# PROBLEM:
In the material below, how many lines contain the string "residues"? Reply with the number only.

----

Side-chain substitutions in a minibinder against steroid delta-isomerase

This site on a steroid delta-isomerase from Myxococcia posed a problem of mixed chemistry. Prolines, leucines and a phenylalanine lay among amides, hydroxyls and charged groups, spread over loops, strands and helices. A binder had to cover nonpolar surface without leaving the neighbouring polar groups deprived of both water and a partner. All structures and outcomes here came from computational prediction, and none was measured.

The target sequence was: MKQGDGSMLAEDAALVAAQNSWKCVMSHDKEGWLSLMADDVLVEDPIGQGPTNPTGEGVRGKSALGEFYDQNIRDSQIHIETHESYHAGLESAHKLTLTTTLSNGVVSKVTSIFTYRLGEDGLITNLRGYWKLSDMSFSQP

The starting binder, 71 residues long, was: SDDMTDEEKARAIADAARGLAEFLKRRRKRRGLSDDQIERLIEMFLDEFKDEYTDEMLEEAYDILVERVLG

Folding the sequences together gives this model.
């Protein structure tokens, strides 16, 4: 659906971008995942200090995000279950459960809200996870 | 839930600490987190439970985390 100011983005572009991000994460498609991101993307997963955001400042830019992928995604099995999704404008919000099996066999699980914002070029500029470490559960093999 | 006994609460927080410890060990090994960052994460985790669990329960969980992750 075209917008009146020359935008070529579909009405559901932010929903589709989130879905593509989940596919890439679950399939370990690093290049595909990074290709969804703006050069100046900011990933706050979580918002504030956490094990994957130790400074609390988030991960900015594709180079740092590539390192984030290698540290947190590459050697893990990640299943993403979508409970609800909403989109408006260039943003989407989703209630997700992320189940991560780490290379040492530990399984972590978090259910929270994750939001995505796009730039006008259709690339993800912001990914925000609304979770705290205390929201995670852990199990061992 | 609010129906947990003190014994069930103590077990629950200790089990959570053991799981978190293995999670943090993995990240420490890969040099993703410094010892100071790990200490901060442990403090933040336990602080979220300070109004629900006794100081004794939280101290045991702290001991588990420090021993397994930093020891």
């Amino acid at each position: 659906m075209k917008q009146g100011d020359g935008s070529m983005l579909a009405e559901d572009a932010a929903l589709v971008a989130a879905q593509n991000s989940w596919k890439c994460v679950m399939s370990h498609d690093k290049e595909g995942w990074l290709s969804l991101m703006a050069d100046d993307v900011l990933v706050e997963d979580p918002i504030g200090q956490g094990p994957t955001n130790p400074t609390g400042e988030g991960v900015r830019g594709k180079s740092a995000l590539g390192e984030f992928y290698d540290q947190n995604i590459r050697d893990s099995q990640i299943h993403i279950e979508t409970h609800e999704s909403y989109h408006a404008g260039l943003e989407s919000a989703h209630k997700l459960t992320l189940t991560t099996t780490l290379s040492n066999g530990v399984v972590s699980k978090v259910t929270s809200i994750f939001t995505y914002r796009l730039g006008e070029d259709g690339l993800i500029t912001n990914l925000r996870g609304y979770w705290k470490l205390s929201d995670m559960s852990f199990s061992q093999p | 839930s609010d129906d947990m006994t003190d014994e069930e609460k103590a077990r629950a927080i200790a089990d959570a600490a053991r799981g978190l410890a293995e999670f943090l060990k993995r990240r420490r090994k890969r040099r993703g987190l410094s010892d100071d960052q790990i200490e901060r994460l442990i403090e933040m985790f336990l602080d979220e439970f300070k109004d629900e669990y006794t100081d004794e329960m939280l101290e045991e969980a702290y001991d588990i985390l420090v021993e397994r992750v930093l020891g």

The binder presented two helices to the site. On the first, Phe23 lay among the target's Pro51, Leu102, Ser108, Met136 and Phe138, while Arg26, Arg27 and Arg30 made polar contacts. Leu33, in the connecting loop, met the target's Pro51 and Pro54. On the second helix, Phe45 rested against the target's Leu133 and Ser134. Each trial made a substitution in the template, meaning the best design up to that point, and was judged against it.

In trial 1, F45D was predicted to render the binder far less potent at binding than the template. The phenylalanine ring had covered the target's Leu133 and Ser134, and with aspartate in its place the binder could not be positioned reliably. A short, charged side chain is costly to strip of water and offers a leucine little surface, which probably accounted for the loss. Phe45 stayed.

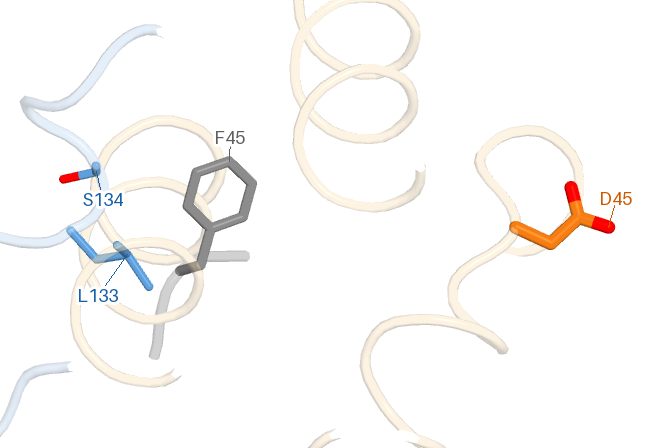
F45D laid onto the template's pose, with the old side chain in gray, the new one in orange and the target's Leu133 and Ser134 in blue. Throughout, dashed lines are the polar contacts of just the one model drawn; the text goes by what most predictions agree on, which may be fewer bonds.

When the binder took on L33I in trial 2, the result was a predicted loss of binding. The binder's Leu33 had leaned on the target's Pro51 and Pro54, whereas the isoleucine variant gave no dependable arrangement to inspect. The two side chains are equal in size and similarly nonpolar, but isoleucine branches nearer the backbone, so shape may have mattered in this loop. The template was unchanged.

----

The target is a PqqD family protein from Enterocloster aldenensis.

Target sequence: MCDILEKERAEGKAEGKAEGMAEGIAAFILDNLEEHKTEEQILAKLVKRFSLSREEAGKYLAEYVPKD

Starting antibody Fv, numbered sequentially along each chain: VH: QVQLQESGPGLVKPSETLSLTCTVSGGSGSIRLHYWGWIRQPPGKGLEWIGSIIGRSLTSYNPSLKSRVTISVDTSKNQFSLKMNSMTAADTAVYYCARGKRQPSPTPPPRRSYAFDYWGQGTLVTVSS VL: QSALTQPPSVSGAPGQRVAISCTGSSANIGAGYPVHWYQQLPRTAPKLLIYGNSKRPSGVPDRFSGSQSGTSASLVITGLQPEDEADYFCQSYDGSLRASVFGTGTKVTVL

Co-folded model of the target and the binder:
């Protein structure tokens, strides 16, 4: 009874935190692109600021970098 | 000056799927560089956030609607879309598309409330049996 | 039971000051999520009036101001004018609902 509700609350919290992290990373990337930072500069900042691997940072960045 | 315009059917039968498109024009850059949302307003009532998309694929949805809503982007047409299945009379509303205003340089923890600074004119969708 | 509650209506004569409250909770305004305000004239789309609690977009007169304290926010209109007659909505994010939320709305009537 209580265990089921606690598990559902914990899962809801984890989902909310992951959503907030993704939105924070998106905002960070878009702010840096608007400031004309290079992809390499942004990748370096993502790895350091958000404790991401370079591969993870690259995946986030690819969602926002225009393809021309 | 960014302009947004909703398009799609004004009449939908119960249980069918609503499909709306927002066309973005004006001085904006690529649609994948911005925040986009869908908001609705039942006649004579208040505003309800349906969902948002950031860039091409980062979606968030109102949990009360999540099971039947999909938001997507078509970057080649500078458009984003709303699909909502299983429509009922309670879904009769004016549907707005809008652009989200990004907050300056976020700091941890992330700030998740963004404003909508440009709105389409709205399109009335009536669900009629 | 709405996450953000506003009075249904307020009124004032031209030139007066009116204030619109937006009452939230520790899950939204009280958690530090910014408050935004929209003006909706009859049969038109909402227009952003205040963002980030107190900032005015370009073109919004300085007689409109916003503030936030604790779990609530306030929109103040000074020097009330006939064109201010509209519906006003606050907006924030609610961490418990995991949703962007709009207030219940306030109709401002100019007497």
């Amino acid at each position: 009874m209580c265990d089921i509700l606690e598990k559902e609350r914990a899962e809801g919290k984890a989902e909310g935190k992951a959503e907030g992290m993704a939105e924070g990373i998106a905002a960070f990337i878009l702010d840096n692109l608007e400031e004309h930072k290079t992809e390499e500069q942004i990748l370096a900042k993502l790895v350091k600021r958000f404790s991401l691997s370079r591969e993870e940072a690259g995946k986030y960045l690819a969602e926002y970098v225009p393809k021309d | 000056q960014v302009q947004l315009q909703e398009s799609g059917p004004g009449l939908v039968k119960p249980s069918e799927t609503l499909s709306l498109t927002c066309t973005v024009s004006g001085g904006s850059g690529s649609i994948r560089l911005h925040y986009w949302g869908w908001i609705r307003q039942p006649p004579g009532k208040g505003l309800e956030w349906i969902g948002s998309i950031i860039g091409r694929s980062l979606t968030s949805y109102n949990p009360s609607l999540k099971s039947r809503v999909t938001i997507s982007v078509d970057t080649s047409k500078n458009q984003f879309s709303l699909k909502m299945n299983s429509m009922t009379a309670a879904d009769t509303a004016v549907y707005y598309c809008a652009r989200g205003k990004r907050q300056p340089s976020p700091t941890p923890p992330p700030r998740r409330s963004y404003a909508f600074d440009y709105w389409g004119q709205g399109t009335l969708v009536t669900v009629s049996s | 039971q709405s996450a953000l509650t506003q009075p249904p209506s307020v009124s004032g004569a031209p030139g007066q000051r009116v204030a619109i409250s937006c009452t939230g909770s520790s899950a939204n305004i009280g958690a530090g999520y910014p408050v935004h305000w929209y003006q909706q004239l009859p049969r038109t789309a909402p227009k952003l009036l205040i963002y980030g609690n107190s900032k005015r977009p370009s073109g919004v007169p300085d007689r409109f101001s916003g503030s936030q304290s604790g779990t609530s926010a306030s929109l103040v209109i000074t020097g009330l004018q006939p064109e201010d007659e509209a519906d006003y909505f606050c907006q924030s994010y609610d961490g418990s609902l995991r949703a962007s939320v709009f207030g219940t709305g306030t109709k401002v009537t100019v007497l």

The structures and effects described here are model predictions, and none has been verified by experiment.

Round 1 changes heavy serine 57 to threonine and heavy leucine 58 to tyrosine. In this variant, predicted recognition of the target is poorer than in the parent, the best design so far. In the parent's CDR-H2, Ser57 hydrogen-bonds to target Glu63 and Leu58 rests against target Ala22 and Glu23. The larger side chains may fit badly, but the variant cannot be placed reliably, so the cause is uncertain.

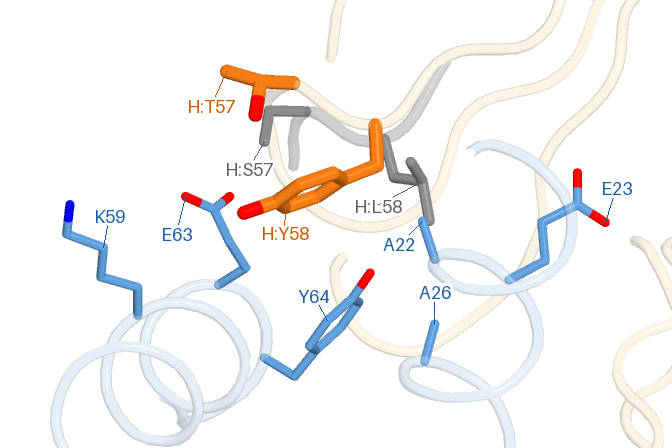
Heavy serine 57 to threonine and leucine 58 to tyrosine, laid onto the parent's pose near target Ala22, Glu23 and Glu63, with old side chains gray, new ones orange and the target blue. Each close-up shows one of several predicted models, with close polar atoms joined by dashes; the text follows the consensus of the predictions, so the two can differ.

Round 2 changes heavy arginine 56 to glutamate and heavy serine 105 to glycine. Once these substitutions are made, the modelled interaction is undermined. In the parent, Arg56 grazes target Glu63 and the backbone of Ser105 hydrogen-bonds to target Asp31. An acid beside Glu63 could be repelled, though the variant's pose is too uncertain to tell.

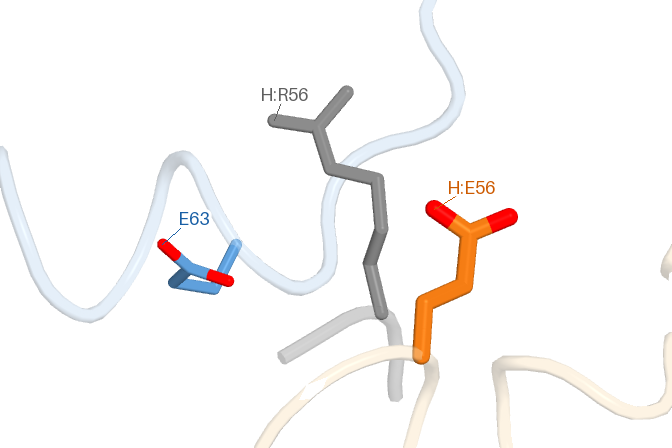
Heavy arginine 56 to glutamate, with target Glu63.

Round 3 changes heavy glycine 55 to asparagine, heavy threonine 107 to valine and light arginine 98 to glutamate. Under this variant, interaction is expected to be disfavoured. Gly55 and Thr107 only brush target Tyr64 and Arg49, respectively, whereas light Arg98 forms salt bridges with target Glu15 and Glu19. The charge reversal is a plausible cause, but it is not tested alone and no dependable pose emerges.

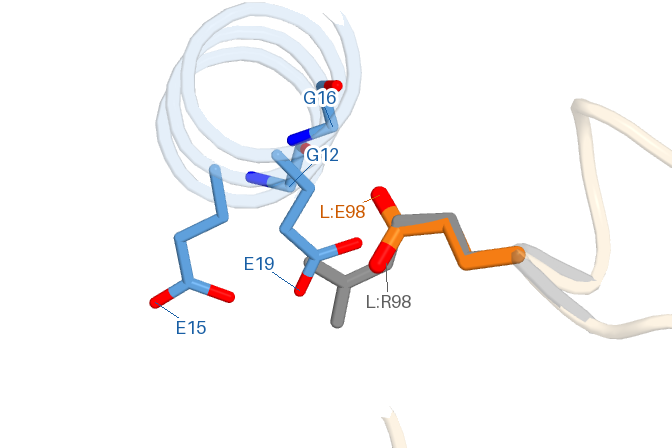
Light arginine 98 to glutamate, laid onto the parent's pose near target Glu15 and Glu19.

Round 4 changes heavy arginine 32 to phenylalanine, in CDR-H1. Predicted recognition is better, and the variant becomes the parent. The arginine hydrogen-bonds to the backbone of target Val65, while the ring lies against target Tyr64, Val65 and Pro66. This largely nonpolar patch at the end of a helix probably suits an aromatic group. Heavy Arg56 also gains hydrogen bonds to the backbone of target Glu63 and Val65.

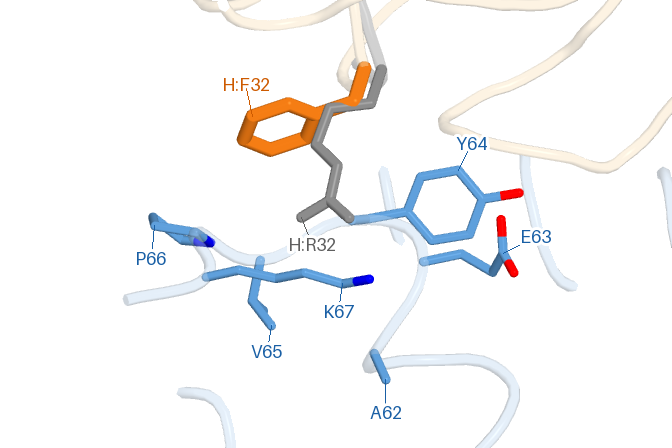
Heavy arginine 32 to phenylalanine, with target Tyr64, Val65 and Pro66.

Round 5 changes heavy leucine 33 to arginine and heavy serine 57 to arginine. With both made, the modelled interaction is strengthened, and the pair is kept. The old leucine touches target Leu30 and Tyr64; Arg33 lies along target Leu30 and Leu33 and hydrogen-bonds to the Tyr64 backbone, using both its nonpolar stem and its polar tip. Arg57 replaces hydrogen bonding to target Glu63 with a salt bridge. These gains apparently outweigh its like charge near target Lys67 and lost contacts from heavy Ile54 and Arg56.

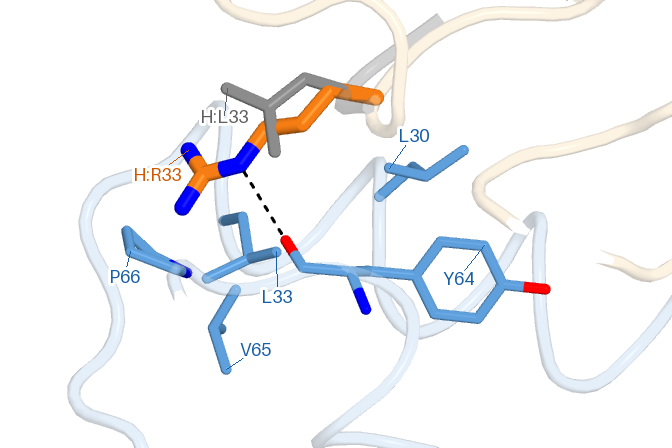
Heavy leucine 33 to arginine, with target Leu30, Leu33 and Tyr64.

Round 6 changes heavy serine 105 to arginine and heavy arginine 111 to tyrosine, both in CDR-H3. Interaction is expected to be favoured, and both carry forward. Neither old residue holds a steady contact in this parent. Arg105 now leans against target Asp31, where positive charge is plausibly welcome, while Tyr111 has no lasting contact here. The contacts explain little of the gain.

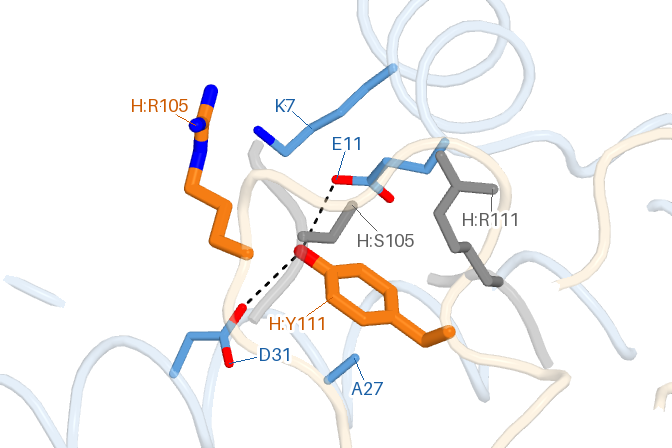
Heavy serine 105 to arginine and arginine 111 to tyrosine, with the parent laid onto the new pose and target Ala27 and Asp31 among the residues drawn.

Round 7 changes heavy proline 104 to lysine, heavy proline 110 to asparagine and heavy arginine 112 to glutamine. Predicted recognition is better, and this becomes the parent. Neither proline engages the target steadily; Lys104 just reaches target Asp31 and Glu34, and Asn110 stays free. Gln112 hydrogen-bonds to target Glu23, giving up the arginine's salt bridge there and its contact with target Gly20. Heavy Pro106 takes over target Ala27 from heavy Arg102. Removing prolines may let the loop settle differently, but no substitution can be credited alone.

----

# SOLUTION:
2